Impunité « made in Europe »
Pourquoi l’Europe fait-elle obstruction, au sein de l’ONU, à l’adoption d’un traité international ambitieux sur les multinationales et leur responsabilité en matière de droits humains et d’environnement ? Un nouveau rapport publié dans le cadre du réseau européen d’investigation ENCO se penche sur la troublante proximité entre l’Union européenne et les lobbies des multinationales, et sur ce qu’elle révèle : une conception du monde où le secteur privé est associé à toutes les décisions, et où lui imposer des règles contraignantes devient quasi inimaginable.
Le rapport « Impunité made in Europe » inclut également un ensemble d’étude de cas qui illustrent les mécanismes de l’impunité des multinationales et mettent en évidence l’échec des approches dominantes – basées sur la RSE – à mettre fin aux violations des droits humains et à remédier effectivement aux problèmes rencontrés par les personnes et communautés affectées. Ces études de cas montrent également que contrairement à ce qu’affirment souvent les décideurs européens et les dirigeants des multinationales du vieux continent, ces dernières sont loin d’être « exemplaires » en ce qui concerne les impacts de leurs activités sur les populations et l’environnement, notamment (mais pas exclusivement) en ce qui concerne leurs activités hors d’Europe. Elles révèlent au contraire une tendance des multinationales européennes à délocaliser leurs pires impacts sociaux et environnementaux dans les pays du Sud, en profitant pour ce faire de l’architecture d’impunité en place.
Les études de cas, dont un cas élaboré par l’organisation allemande FIAN et l’ASTM qui pointe du doigt le Luxembourg, montrent qu’il y a un besoin urgent d’un traité international contraignant pour combler les lacunes dans les législations nationales et internationales. Il est urgent de faire face à la complexité des structures juridiques des sociétés transnationales afin de rendre les sociétés mères et les filiales responsables de leurs activités à l’échelle mondiale.

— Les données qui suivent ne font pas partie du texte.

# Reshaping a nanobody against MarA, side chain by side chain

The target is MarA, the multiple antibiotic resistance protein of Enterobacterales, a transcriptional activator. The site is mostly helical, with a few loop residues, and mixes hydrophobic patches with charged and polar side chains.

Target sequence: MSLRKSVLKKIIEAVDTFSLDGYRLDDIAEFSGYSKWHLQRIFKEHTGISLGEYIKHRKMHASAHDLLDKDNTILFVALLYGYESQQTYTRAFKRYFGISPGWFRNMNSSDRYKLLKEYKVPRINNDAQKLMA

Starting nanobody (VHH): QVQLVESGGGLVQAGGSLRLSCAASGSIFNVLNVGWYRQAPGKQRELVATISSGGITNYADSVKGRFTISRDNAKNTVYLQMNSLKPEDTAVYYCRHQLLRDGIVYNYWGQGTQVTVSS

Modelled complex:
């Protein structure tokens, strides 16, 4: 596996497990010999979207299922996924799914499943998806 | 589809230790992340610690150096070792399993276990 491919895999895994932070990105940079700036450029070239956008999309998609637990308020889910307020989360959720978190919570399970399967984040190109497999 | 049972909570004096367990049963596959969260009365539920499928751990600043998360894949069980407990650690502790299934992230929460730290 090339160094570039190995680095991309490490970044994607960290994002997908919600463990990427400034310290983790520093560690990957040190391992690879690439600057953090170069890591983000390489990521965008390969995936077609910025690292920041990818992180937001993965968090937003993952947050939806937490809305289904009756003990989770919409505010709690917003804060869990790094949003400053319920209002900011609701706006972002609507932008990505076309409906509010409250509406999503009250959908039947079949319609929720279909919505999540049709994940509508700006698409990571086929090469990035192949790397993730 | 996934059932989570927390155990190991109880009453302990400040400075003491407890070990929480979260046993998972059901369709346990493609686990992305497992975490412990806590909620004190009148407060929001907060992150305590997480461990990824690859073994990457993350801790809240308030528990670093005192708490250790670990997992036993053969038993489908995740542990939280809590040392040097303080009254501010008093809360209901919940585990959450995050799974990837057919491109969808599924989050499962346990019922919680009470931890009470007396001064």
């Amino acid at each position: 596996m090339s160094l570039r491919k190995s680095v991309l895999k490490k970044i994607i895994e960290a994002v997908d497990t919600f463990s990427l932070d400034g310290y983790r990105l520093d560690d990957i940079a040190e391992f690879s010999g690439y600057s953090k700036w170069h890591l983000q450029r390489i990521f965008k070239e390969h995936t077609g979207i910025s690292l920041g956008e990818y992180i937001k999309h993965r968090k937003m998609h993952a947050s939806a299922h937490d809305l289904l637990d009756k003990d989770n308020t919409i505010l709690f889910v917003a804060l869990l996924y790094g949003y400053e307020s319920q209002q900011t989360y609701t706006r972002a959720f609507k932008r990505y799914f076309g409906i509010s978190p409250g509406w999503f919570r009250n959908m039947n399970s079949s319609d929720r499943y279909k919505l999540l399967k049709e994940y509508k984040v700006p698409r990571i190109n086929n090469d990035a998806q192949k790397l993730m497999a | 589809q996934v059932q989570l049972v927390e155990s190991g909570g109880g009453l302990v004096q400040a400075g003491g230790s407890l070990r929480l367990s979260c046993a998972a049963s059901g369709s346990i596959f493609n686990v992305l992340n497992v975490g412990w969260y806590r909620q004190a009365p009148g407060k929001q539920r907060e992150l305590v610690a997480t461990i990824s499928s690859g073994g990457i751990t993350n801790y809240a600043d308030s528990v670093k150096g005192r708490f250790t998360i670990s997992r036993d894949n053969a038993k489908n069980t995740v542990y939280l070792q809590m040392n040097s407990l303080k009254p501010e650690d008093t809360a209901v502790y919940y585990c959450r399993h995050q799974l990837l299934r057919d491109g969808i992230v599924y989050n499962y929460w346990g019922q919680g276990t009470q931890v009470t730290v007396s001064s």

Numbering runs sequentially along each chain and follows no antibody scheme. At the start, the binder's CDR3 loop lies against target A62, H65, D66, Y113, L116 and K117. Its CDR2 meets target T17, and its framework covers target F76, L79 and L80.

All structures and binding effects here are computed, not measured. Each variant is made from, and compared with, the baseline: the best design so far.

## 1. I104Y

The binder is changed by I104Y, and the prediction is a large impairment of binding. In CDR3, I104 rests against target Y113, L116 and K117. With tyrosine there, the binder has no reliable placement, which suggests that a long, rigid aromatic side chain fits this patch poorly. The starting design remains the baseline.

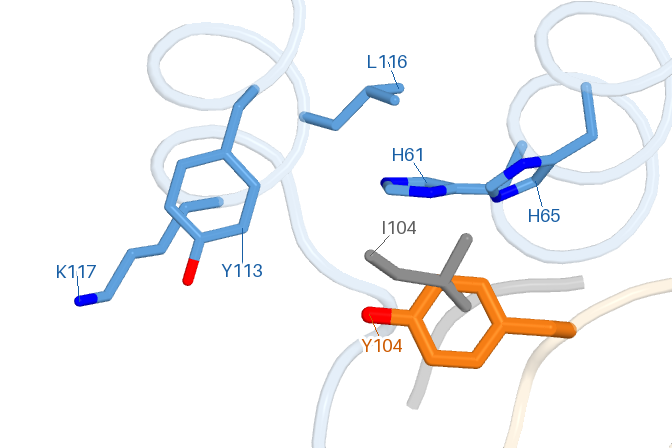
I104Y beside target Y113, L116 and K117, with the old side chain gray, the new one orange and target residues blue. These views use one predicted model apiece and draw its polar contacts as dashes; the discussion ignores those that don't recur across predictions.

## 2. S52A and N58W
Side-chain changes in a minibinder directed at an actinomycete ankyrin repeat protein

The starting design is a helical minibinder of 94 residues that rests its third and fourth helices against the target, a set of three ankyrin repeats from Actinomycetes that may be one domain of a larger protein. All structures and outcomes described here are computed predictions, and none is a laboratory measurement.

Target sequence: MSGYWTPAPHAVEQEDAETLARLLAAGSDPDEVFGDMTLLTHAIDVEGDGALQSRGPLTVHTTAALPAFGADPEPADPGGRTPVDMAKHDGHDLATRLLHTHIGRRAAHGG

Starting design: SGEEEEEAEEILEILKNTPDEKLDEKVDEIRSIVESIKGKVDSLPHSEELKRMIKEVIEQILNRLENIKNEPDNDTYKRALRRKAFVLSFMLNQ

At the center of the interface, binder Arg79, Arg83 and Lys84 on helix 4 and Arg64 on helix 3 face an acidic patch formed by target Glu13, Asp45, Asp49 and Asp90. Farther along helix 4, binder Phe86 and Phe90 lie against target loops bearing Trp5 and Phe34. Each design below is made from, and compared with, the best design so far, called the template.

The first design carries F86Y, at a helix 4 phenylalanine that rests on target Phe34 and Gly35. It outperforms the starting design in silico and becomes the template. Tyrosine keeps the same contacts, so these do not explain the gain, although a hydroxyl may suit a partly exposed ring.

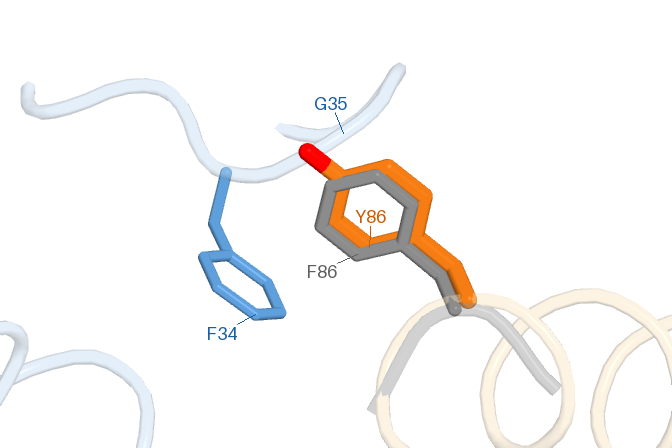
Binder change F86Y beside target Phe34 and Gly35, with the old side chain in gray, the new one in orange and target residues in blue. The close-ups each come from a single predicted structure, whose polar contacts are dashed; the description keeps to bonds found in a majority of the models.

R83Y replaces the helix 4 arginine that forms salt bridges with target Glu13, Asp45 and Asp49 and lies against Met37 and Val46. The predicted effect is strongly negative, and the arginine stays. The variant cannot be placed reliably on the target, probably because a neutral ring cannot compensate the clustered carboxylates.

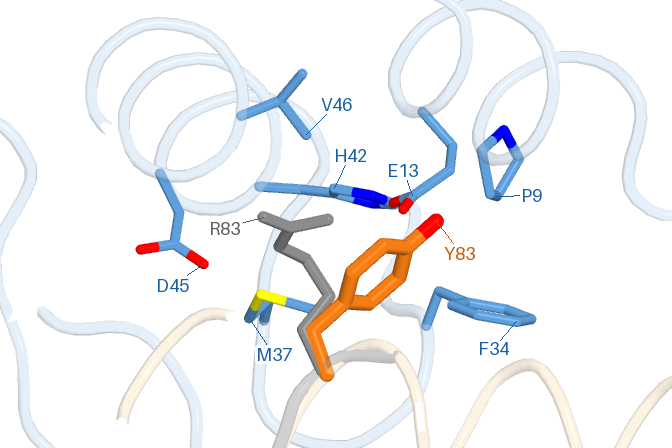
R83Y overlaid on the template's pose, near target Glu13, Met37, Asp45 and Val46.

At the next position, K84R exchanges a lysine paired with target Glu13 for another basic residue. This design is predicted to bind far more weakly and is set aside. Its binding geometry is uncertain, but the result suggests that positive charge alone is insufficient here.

Cette semaine, la quatrième session du groupe de travail intergouvernemental chargé d’élaborer un traité contraignant sur les sociétés transnationales et les droits de l’homme se réunit à Genève. Les Etats négocient sur la base d’un ” Texte Zéro” qui a été publié cet été.
Au cours des quatre dernières années, l’UE a fait obstruction au processus d’élaboration du traité. Elle a également exigé que les entreprises participent aux négociations et les à invité à “co-écrire” des réglementations qui s’appliqueraient à eux. Depuis longtemps l’Union européenne se caractérise par sa politique de porte grande ouverte au secteur privé et à ses lobbyistes, et par la place croissante qu’elle donne aux grandes entreprises dans la rédaction de ses régulations et de ses politiques publiques. Elle semble déterminée à signer partout dans le monde des accords de commerce et d’investissement mettant les intérêts des multinationales au-dessus des droits humains. En ce sens, la politique commerciale européenne facilite le type de violations des droits humains et de l’environnement auxquelles le traité contraignant cherche à s’attaquer.
Mónica Vargas, de l’Institut transnational (TNI), a déclaré : “Un traité contraignant solide sur les sociétés transnationales en matière de droits de l’homme changera la donne dans l’arène du droit international des droits de l’homme. Les études de cas des sociétés européennes présentées dans ce rapport montrent comment l’impunité des entreprises prévaut actuellement et entraîne un déni de justice à l’égard des communautés touchées. Le temps est venu d’agir de manière décisive pour mettre fin aux activités des entreprises et c’est notre appel aux Etats membres de l’UE et à tous les Etats membres de l’ONU”.
Ce rapport est le premier grand rapport initié par l’ENCO (European Network of Corporate Network) nouvellement créé. Elle est le fruit d’une recherche et decontributions de nombreuses organisations de la société civile et des médias d’Europe et du Sud.